Each page node is a part of exactly one group. There may be pages in different groups with similar titles and content, but this model allowed us to have content in the same language and still handle regional colloquialisms, dialects, etc. While the distinct page nodes were distinct for each region, we still had to recognize that there were some types of content had to be reused across regional sections, because creating new educational resource nodes with identical content for each region would not be sustainable. Those content types are allowed to belong to multiple groups. Content listings are built in a way so that they only display content that belongs to the regional section that is currently being viewed.
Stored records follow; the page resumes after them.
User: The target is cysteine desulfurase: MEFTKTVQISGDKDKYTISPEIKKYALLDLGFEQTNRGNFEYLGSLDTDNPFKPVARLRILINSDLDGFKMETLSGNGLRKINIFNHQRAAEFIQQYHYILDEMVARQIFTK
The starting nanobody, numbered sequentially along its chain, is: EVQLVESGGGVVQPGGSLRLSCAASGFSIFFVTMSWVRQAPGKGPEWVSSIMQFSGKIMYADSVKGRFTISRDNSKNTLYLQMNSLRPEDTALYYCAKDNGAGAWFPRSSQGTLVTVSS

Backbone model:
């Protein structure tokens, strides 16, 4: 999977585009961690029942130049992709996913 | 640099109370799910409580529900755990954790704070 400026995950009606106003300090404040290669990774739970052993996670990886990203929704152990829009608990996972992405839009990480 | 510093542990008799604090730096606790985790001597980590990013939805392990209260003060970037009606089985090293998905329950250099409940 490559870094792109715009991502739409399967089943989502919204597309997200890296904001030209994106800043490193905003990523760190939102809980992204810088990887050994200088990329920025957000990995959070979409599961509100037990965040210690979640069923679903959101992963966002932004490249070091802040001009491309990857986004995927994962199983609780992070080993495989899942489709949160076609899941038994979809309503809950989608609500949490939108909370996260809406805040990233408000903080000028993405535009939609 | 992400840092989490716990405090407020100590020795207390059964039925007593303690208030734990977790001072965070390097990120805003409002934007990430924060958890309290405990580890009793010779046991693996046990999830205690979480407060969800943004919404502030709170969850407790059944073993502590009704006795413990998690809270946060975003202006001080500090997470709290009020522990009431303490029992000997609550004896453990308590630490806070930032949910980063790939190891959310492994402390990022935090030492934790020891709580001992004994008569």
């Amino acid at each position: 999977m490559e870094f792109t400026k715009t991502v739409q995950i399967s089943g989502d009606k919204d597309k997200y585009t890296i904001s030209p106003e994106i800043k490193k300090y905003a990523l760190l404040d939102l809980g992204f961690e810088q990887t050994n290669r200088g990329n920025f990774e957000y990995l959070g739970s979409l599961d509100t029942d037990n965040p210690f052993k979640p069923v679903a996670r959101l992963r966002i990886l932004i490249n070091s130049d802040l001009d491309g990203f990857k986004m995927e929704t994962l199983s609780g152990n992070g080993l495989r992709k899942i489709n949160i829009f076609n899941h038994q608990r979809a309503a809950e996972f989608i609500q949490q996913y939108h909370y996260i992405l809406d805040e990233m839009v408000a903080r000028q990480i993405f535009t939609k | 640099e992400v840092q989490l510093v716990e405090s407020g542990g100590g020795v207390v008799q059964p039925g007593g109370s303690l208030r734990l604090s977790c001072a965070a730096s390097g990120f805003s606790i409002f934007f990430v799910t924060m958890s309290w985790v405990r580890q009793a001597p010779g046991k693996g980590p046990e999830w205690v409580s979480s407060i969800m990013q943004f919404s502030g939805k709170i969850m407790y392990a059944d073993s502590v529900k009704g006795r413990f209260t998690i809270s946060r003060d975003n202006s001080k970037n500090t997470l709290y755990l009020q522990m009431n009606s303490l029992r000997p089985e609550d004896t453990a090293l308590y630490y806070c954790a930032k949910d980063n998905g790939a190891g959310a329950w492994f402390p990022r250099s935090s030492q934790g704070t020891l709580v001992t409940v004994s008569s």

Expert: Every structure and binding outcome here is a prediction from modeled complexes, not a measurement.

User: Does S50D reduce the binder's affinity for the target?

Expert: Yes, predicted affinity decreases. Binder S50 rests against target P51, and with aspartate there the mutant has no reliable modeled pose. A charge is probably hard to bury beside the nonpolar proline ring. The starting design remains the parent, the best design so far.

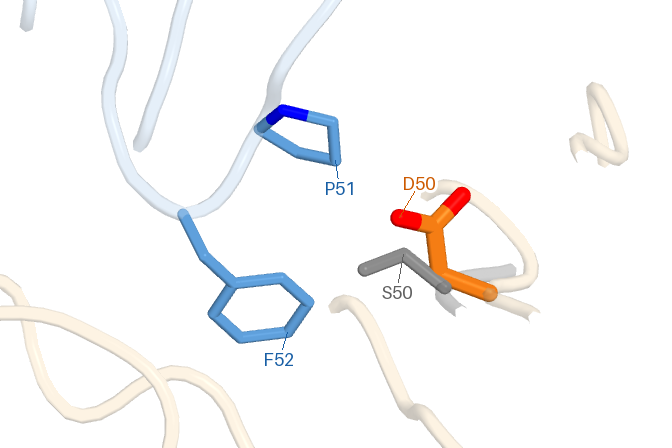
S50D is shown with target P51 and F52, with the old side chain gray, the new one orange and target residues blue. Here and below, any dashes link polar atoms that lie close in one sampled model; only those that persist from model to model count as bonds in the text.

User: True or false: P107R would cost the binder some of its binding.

Multilingual: Possibly the most obvious part of localization is enabling content to be displayed in multiple languages. Drupal’s standard multilingual functionality doesn’t really play nicely with a content model that supports multiple versions (product pages can vary between markets) of content in the same language (think spelling differences between American and British English). In order to accommodate the model Blackboard required, we decided to use Drupal’s language modules, but to leave content translation out of the equation. Instead, we would create different nodes for each language that content was to be displayed in. From the administrative side this approach caused us to lose the “translate” operation for nodes, but in turn gave us a huge amount of flexibility. We were still able to create a site that supports content being entered in 10+ languages (including RTL languages like Arabic), and accommodate localized nuance for each region as well.

 

Blackboard’s requirements were complex, and caused us to rethink our typical multilingual strategy. Instead of creating a site that supports content in multiple languages, the approach that was taken here grants the internal team at Blackboard to create their new regional sections on their site, taking into account available product offerings as well as language and regional nuance - creating a platform for a site that is not only multilingual, but truly global.